Dataset records:
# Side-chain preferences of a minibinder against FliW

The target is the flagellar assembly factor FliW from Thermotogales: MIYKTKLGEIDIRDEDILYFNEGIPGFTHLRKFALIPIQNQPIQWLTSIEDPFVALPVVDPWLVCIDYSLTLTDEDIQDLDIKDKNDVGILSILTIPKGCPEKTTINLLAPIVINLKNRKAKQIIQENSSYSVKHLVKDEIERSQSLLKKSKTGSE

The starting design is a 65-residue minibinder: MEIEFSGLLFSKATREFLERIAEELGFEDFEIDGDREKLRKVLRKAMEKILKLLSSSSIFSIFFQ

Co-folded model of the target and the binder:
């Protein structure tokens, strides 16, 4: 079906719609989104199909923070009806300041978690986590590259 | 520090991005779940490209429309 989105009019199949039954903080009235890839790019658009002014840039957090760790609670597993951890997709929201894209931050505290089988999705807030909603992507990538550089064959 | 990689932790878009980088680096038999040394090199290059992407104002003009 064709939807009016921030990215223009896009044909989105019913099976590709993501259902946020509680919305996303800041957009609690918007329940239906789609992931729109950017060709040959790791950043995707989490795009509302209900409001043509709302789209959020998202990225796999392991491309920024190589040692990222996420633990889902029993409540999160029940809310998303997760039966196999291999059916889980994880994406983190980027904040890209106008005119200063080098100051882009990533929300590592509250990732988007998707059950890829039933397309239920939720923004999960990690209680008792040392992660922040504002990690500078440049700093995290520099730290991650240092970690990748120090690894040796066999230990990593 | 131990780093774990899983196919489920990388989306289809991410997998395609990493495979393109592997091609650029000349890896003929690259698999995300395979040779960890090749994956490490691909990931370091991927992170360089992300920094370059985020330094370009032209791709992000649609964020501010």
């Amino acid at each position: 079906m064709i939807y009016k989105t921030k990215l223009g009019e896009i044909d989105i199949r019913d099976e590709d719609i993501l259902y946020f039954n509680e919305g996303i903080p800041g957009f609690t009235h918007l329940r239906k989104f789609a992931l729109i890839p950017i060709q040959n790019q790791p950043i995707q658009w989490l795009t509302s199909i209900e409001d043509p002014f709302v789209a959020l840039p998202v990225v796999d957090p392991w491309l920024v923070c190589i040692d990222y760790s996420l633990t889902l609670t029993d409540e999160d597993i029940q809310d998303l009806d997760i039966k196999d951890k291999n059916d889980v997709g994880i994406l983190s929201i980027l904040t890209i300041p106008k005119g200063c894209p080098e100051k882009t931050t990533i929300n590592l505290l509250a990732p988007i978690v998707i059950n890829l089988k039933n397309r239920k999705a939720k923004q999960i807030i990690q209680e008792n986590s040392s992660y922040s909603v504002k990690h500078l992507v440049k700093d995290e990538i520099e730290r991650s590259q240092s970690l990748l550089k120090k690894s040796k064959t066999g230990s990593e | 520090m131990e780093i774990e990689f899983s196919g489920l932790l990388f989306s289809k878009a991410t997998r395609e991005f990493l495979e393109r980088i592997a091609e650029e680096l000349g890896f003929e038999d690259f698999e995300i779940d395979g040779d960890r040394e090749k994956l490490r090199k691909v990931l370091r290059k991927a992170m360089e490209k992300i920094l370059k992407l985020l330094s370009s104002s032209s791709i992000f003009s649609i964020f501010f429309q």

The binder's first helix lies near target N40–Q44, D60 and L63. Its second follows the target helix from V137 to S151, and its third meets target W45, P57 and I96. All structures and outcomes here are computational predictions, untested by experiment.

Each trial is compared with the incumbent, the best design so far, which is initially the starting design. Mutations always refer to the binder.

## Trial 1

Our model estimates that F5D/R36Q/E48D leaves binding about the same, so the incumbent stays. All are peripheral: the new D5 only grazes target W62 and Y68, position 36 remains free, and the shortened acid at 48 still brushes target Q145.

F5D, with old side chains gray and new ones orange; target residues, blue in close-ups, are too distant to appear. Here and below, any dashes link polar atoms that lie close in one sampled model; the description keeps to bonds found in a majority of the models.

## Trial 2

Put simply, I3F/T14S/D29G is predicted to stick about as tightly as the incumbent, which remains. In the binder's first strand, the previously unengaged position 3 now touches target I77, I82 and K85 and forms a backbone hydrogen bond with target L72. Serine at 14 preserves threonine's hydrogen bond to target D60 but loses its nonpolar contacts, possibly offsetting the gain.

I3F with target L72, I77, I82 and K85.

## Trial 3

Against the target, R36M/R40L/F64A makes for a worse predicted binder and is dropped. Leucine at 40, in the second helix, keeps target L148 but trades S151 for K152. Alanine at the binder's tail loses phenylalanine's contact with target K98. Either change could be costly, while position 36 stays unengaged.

* * *

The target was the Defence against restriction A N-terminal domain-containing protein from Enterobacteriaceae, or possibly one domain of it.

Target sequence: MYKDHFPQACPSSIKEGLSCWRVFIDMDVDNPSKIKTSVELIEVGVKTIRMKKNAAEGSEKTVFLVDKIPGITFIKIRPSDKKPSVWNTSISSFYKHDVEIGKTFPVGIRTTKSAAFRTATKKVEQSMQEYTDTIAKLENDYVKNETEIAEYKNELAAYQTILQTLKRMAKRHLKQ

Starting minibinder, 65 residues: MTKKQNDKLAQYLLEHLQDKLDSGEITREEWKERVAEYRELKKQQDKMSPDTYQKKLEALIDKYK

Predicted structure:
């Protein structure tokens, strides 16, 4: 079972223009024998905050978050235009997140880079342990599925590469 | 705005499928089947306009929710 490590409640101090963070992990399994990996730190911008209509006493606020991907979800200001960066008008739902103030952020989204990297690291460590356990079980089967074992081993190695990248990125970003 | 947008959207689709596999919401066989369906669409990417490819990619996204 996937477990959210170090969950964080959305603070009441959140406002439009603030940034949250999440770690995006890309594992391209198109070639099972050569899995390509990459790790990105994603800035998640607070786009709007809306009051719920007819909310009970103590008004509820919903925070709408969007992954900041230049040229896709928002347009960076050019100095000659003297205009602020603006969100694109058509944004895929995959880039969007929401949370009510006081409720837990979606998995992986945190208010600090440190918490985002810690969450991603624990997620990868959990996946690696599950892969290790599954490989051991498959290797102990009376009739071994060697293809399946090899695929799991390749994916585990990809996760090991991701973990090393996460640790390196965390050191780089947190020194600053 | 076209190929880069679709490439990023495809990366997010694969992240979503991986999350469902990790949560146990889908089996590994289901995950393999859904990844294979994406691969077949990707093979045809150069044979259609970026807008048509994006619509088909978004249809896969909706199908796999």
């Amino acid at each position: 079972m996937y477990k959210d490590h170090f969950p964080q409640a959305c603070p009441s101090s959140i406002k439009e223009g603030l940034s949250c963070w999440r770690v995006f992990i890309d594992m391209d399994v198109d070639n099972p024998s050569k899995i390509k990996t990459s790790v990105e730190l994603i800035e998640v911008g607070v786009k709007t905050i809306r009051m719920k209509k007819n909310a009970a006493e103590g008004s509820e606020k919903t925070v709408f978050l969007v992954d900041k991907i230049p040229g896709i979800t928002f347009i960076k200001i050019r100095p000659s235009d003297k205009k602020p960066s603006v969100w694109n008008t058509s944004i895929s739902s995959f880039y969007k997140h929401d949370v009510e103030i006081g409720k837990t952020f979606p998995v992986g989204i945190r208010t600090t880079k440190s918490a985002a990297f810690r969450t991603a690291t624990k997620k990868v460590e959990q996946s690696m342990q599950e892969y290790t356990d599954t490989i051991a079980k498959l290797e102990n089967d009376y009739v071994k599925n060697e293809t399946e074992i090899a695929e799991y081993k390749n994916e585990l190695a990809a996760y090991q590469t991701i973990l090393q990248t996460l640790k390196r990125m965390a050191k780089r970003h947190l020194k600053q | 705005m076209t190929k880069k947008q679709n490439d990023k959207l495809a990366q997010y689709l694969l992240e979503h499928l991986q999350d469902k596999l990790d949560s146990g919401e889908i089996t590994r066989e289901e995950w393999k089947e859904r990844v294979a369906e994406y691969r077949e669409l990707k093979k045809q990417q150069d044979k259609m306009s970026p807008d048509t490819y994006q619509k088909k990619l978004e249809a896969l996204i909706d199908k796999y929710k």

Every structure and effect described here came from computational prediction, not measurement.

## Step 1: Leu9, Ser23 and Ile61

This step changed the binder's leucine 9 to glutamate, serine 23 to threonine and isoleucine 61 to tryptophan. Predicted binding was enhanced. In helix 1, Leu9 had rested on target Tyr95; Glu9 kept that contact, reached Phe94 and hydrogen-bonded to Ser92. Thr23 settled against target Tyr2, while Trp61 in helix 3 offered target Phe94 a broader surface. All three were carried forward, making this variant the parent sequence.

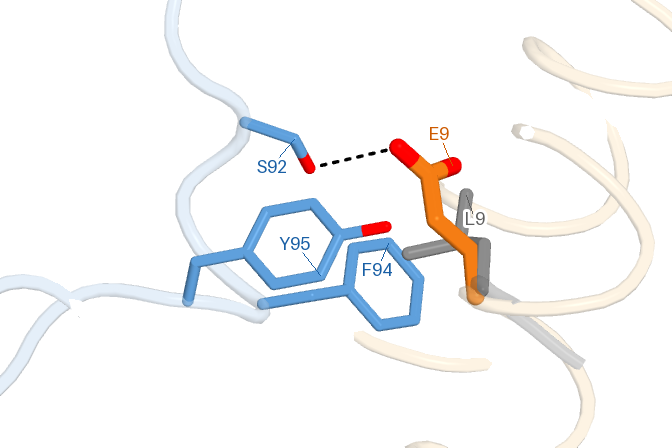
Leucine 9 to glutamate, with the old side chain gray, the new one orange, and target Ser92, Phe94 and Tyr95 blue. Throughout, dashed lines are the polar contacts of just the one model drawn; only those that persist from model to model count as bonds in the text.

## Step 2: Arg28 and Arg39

Description of the task: Only one stretch of the entries above is wanted: the lines from the one containing "# Side-chain preferences" through the one containing "Co-folded model of". Please reproduce it exactly.

Expected output:
# Side-chain preferences of a minibinder against FliW

The target is the flagellar assembly factor FliW from Thermotogales: MIYKTKLGEIDIRDEDILYFNEGIPGFTHLRKFALIPIQNQPIQWLTSIEDPFVALPVVDPWLVCIDYSLTLTDEDIQDLDIKDKNDVGILSILTIPKGCPEKTTINLLAPIVINLKNRKAKQIIQENSSYSVKHLVKDEIERSQSLLKKSKTGSE

The starting design is a 65-residue minibinder: MEIEFSGLLFSKATREFLERIAEELGFEDFEIDGDREKLRKVLRKAMEKILKLLSSSSIFSIFFQ

Co-folded model of the target and the binder:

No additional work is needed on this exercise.